Возникновение и клиническое течение абсцессов и флегмон в детском возрасте имеют ряд особенностей. Они определяются как общими, так и локальными факторами, связанными с анатомическими, физиологическими и иммунобиологическими особенностями организма ребенка.

К. Анастасов определяет три фактора, влияющие на клинический курс абсцессов и флегмон у детей.

  1. Прежде всего недостаточное развитие ЦНС, поэтому дети реагируют более защитными механизмами и более общими реакциями.
  2. Второй особенностью является быстрая регенеративная и репаративная способность тканей у детей, что также определяет быстрое восстановление нарушенных функций и поврежденных тканей.
  3. Третья особенность – постоянный рост и изменение, которым подвергается организм ребенка.

Иммунологическая реактивность организма имеет большое значение для формирования воспалительной реакции.
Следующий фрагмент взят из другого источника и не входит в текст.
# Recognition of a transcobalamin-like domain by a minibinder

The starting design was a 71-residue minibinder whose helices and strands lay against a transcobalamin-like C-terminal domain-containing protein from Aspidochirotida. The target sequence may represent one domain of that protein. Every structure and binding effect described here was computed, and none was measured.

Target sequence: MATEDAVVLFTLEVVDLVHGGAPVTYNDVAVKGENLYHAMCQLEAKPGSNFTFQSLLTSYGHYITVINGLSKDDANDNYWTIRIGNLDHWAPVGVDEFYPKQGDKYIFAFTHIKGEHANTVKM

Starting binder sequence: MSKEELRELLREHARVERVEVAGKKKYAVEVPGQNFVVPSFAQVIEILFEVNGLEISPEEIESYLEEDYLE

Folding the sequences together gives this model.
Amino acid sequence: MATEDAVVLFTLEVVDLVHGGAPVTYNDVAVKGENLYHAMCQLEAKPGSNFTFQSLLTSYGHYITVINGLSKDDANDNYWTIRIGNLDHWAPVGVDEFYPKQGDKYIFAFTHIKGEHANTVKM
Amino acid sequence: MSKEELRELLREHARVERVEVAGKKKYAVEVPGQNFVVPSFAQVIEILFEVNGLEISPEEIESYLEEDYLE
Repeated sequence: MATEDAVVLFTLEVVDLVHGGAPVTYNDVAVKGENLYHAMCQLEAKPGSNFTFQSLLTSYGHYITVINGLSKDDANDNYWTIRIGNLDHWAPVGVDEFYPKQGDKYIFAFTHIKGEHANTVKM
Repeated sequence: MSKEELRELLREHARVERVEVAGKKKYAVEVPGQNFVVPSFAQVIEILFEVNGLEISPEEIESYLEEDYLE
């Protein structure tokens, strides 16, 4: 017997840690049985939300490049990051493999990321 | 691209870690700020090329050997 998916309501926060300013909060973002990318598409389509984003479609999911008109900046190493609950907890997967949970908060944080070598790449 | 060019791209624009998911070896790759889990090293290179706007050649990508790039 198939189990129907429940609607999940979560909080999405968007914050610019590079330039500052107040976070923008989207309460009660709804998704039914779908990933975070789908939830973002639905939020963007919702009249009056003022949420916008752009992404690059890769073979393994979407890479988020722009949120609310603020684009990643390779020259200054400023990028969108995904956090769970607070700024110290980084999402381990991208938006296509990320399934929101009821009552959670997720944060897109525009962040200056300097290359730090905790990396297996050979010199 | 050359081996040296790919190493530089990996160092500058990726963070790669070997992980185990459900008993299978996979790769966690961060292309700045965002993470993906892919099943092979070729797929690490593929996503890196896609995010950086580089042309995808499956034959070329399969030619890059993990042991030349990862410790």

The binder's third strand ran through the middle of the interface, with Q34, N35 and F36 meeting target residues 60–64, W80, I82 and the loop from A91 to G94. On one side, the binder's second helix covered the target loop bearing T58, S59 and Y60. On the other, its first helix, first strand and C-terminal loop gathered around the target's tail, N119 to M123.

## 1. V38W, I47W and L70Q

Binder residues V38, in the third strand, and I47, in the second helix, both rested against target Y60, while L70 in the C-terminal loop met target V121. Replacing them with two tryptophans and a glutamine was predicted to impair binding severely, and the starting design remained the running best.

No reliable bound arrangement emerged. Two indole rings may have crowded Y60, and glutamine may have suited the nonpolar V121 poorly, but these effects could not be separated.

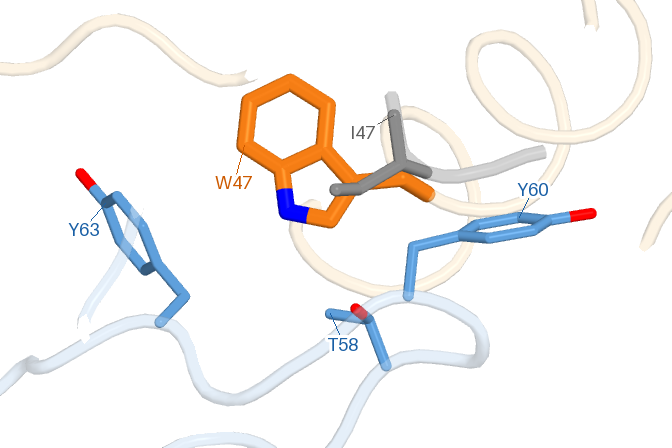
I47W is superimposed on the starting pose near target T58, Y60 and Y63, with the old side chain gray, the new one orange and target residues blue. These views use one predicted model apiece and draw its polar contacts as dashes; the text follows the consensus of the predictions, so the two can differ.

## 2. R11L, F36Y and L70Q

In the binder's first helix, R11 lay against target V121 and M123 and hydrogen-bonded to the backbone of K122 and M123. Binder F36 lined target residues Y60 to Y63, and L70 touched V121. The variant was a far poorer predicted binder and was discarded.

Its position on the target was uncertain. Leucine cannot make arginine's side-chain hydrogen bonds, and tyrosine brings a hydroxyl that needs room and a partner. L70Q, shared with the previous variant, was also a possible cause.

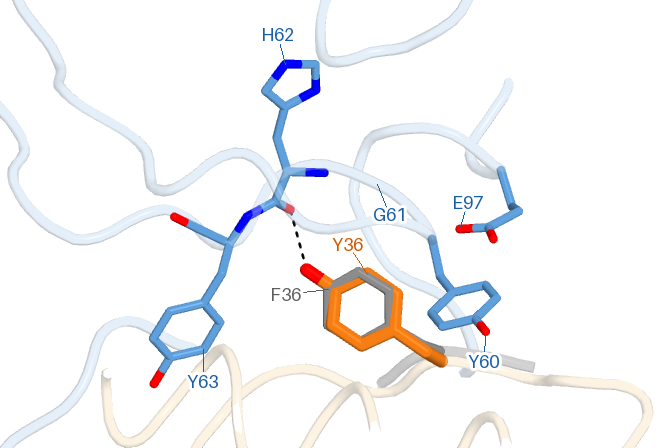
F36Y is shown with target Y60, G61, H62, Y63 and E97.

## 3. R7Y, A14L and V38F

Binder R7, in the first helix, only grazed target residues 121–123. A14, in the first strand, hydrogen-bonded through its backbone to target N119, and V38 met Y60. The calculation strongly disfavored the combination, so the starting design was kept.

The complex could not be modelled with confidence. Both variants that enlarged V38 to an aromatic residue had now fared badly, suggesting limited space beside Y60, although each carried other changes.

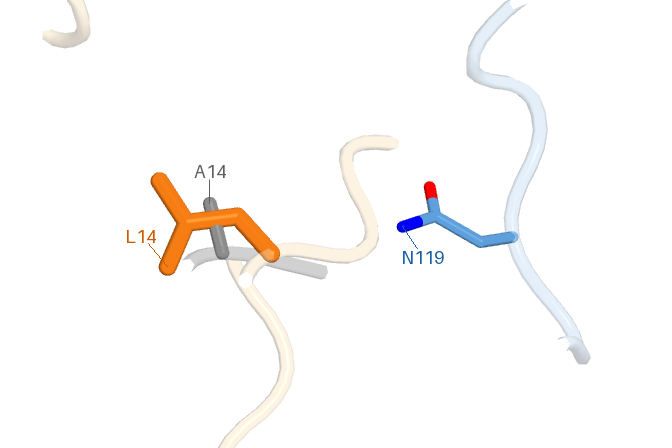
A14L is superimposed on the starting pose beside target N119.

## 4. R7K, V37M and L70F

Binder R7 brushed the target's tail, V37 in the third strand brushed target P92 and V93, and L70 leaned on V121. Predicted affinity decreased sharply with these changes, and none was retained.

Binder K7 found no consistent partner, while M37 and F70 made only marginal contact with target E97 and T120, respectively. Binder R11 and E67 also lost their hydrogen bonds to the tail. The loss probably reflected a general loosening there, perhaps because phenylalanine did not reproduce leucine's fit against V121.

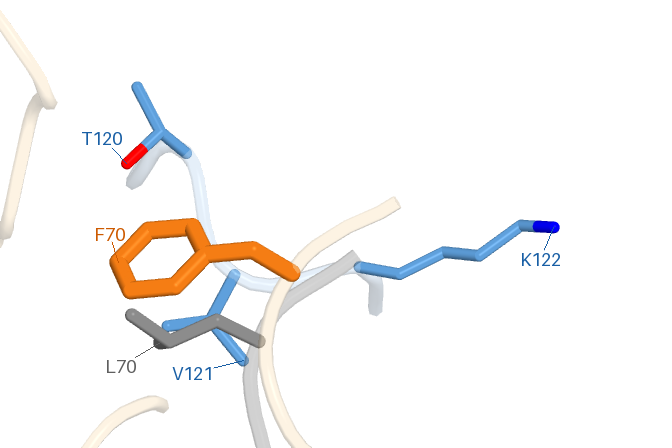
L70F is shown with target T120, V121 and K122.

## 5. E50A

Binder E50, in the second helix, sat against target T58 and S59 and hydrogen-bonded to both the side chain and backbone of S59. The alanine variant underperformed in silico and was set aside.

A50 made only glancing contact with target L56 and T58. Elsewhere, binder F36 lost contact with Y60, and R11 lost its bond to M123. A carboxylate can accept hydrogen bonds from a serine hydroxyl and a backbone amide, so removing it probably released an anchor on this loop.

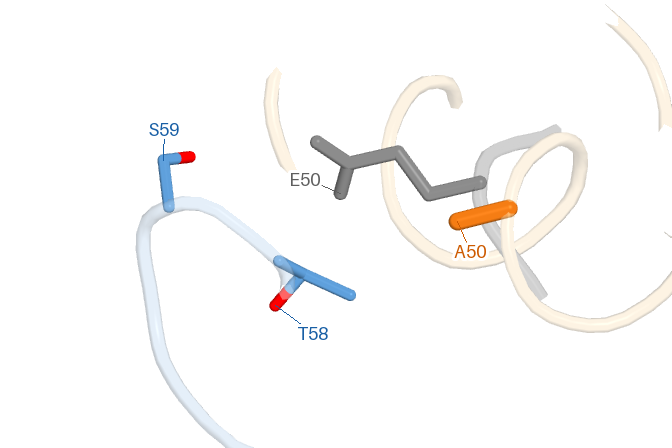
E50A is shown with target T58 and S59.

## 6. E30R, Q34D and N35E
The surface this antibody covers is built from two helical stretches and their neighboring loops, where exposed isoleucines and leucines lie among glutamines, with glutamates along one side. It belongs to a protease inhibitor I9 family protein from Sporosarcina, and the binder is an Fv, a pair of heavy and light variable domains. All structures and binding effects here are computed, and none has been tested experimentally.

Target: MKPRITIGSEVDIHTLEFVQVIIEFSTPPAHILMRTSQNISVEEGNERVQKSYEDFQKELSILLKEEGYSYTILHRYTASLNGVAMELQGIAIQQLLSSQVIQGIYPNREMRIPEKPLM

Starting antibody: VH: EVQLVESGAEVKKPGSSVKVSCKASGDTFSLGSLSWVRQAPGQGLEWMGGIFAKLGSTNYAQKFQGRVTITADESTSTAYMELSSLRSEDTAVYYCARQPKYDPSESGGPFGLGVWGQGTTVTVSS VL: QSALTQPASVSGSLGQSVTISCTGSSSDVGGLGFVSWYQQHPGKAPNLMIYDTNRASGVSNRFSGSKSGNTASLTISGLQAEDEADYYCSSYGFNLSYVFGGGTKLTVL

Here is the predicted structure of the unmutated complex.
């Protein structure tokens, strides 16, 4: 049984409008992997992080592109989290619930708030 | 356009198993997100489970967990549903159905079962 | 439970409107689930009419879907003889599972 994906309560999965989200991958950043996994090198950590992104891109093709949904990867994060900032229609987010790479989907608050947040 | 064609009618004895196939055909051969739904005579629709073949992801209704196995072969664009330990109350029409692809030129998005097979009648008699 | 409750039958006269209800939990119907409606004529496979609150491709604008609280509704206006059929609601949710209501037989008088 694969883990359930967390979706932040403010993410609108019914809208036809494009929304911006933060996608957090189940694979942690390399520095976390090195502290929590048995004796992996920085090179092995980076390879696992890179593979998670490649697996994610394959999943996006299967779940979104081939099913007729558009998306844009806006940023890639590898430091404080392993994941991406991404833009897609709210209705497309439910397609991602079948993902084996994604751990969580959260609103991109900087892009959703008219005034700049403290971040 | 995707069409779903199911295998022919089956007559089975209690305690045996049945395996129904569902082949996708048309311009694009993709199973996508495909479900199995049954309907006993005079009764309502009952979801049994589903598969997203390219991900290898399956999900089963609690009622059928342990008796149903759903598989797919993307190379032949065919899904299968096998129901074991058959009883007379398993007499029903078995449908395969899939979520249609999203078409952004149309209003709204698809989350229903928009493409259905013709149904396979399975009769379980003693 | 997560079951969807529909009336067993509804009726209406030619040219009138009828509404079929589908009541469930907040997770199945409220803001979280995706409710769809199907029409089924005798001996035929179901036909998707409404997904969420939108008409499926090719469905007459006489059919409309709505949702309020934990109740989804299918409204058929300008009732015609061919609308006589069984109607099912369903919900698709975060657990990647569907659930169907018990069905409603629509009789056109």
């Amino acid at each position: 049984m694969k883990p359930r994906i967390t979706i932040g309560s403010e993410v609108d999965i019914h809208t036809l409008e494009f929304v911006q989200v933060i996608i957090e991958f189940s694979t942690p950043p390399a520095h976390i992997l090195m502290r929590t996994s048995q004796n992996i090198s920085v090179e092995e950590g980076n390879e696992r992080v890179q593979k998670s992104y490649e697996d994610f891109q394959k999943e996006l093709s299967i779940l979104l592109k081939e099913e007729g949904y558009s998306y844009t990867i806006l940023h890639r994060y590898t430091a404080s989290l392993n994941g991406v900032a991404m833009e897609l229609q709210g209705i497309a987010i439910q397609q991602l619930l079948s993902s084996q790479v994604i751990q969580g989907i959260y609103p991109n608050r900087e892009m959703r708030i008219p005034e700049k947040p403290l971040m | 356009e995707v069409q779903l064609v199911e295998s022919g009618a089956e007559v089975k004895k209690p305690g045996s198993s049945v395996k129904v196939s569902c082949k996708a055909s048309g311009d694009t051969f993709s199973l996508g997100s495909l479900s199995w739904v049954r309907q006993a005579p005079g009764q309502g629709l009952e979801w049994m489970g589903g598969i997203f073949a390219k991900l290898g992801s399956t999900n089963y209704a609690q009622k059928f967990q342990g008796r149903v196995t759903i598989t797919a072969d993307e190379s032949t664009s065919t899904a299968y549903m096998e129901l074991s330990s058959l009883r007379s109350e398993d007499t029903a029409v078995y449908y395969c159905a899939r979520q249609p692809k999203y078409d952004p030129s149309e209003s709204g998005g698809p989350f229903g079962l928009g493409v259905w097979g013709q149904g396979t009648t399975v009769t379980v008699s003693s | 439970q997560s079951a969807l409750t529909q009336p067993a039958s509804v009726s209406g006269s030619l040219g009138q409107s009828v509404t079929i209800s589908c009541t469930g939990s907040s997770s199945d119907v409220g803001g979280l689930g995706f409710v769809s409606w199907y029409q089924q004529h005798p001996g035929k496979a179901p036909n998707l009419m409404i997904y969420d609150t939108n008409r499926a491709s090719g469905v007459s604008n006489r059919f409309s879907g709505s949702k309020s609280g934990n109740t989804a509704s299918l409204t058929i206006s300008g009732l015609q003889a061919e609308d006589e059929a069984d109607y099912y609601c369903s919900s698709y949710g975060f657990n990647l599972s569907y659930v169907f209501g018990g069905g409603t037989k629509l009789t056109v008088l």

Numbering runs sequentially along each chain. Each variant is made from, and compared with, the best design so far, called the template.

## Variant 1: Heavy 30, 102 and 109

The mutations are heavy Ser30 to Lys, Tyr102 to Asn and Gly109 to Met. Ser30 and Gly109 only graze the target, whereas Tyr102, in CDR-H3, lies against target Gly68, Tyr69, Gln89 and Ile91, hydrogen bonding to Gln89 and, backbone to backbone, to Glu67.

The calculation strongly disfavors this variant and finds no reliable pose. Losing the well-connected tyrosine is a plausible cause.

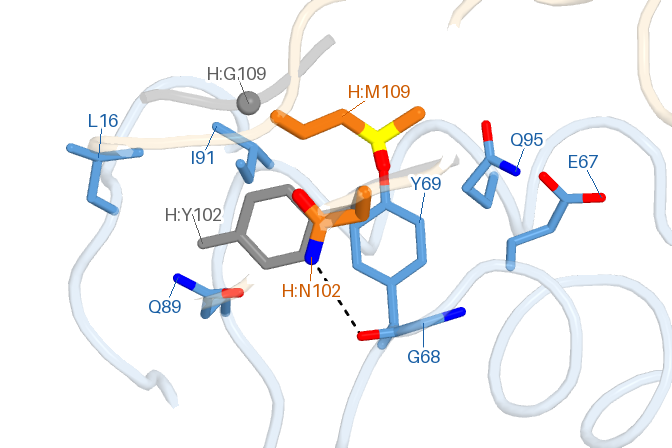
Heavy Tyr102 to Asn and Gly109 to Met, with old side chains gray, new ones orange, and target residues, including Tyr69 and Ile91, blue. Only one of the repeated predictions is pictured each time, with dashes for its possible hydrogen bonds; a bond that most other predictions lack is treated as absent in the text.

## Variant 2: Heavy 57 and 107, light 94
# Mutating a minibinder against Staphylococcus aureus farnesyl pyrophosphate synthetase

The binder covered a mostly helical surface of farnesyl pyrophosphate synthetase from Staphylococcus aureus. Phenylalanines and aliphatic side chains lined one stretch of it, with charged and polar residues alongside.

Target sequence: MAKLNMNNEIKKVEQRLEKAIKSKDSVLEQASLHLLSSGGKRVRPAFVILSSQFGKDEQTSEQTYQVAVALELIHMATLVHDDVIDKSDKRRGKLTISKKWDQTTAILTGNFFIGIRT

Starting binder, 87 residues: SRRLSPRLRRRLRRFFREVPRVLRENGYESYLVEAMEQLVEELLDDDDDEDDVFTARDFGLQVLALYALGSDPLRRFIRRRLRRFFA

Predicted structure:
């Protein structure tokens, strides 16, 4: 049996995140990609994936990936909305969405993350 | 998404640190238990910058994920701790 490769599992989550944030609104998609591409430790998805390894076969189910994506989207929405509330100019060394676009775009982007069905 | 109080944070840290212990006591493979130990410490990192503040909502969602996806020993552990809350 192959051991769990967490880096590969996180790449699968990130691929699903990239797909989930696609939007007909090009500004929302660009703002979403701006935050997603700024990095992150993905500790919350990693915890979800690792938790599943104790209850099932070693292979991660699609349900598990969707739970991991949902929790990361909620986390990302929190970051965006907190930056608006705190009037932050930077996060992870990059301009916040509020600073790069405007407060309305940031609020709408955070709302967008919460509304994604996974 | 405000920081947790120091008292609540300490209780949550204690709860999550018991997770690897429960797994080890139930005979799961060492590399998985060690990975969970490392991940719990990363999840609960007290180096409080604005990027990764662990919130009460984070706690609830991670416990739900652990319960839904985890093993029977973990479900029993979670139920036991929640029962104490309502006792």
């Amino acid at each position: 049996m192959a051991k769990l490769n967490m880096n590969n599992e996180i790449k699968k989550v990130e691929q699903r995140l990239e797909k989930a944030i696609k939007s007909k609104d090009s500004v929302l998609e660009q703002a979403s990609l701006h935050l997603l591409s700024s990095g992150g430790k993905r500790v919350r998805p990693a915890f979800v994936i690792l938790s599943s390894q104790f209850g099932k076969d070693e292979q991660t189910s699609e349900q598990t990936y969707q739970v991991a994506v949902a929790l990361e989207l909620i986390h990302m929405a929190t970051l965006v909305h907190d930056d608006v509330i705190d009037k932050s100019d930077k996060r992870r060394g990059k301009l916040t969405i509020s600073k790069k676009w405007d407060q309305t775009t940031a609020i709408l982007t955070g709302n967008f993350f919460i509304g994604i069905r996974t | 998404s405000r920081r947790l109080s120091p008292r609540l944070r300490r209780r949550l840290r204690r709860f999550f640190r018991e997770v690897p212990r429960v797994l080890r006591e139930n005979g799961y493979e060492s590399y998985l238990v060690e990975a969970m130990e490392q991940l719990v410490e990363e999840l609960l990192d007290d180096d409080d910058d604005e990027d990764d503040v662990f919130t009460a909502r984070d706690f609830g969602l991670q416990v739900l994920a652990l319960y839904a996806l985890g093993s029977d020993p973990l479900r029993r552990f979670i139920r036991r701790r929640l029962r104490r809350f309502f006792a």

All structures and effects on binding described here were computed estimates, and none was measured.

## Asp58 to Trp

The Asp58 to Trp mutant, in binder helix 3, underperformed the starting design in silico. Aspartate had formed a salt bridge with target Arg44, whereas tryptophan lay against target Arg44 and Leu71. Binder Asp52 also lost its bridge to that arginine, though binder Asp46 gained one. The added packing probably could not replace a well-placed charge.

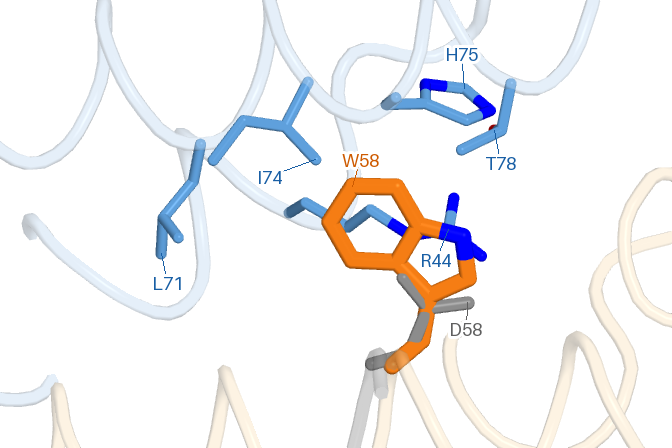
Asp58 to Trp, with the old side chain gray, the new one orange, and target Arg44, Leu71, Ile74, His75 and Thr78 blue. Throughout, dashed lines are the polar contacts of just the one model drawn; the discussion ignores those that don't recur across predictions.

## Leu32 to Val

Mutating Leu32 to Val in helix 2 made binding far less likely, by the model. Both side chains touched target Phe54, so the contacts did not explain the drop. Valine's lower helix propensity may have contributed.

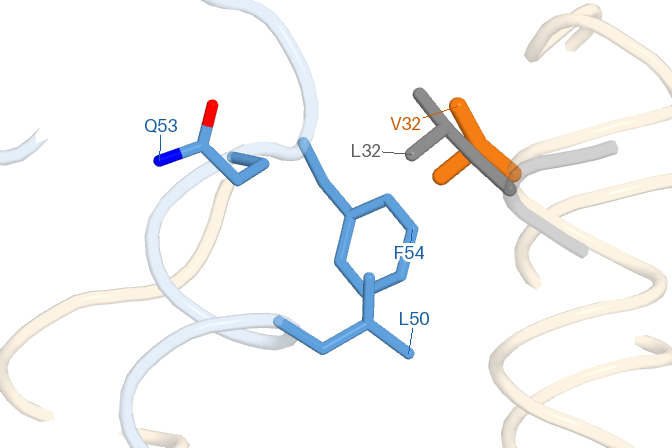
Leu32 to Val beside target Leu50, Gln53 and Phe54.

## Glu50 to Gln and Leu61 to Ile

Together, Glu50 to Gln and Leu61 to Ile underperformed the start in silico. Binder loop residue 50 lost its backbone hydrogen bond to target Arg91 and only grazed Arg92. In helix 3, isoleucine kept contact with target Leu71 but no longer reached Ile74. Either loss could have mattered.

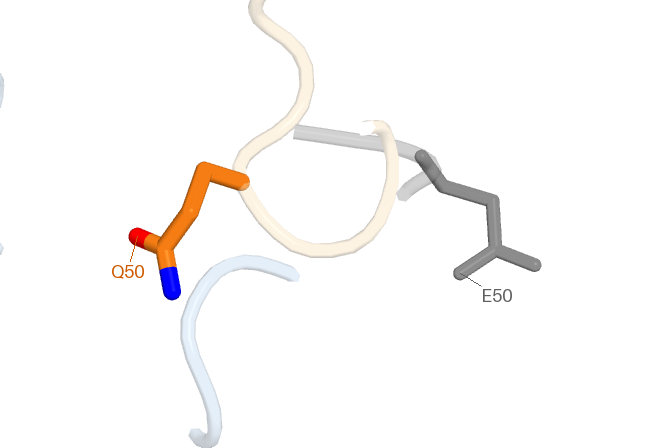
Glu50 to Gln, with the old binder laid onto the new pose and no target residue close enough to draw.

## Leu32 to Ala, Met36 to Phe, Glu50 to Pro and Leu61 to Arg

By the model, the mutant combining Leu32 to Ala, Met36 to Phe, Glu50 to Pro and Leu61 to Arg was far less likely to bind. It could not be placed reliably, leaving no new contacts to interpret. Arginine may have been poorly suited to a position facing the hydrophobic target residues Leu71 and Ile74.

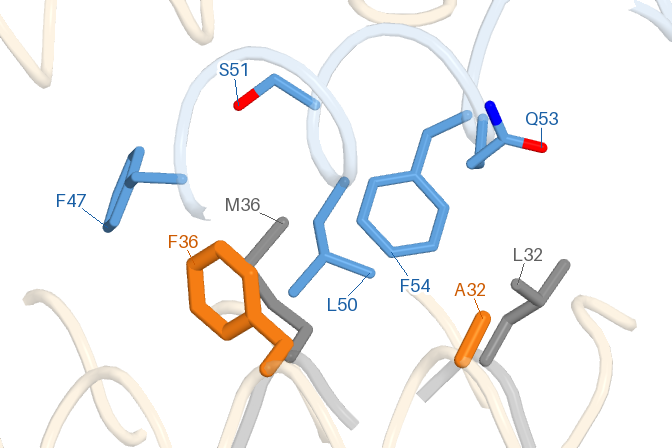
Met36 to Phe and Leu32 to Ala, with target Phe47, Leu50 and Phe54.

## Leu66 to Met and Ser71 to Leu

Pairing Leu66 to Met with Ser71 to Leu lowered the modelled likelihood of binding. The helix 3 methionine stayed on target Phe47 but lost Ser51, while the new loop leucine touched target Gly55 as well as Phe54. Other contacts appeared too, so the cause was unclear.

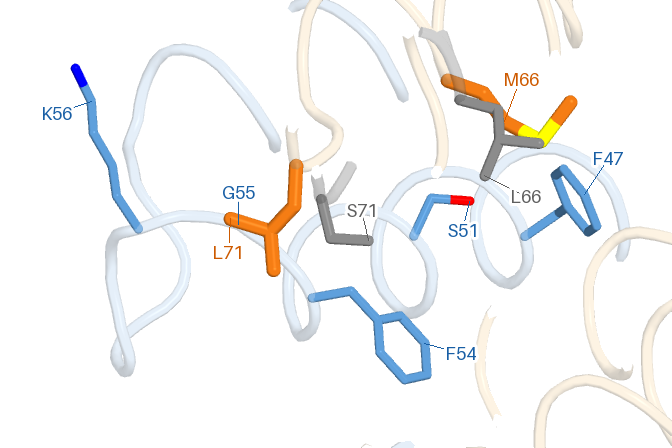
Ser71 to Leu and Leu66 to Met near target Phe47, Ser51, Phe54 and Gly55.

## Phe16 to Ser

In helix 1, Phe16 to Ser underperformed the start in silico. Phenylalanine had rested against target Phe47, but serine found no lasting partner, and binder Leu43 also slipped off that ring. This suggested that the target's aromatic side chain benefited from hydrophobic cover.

Стабилизация неспецифического иммунитета заканчивается в возрасте от 3 до 7 лет, после чего его показатели постепенно выравниваются с показателями пожилых людей. Однако значительные различия в уровне неспецифической иммуносупрессии были обнаружены в разных возрастных диапазонах, что является причиной значительных индивидуальных различий в клиническом течении абсцессов и флегмон. К местным факторам относятся анатомо-физиологические особенности челюстной кости и зубов, наличие молочных и постоянных зубных рядов в разной степени развития, более слабая минерализация и повышенное органическое содержание костной ткани, поэтому гнойный экссудат идет быстрее в периферический мягкие ткани, соответственно, эволюция процесса происходит быстрее, чем у взрослых. Все эти особенности организма ребенка являются причиной более конкретной клинической картины абсцессов и флегмон у детей. Эволюция процесса значительно быстрее, чем у взрослых – для особенно вирулентных инфекций и истощенных детей в течение нескольких дней можно достичь очень тяжелого общего состояния даже с риском для жизни пациента. В то же время, однако, из-за хороших репаративных и восстановительных способностей растущего организма, восстановление происходит быстро, а период редукции короче.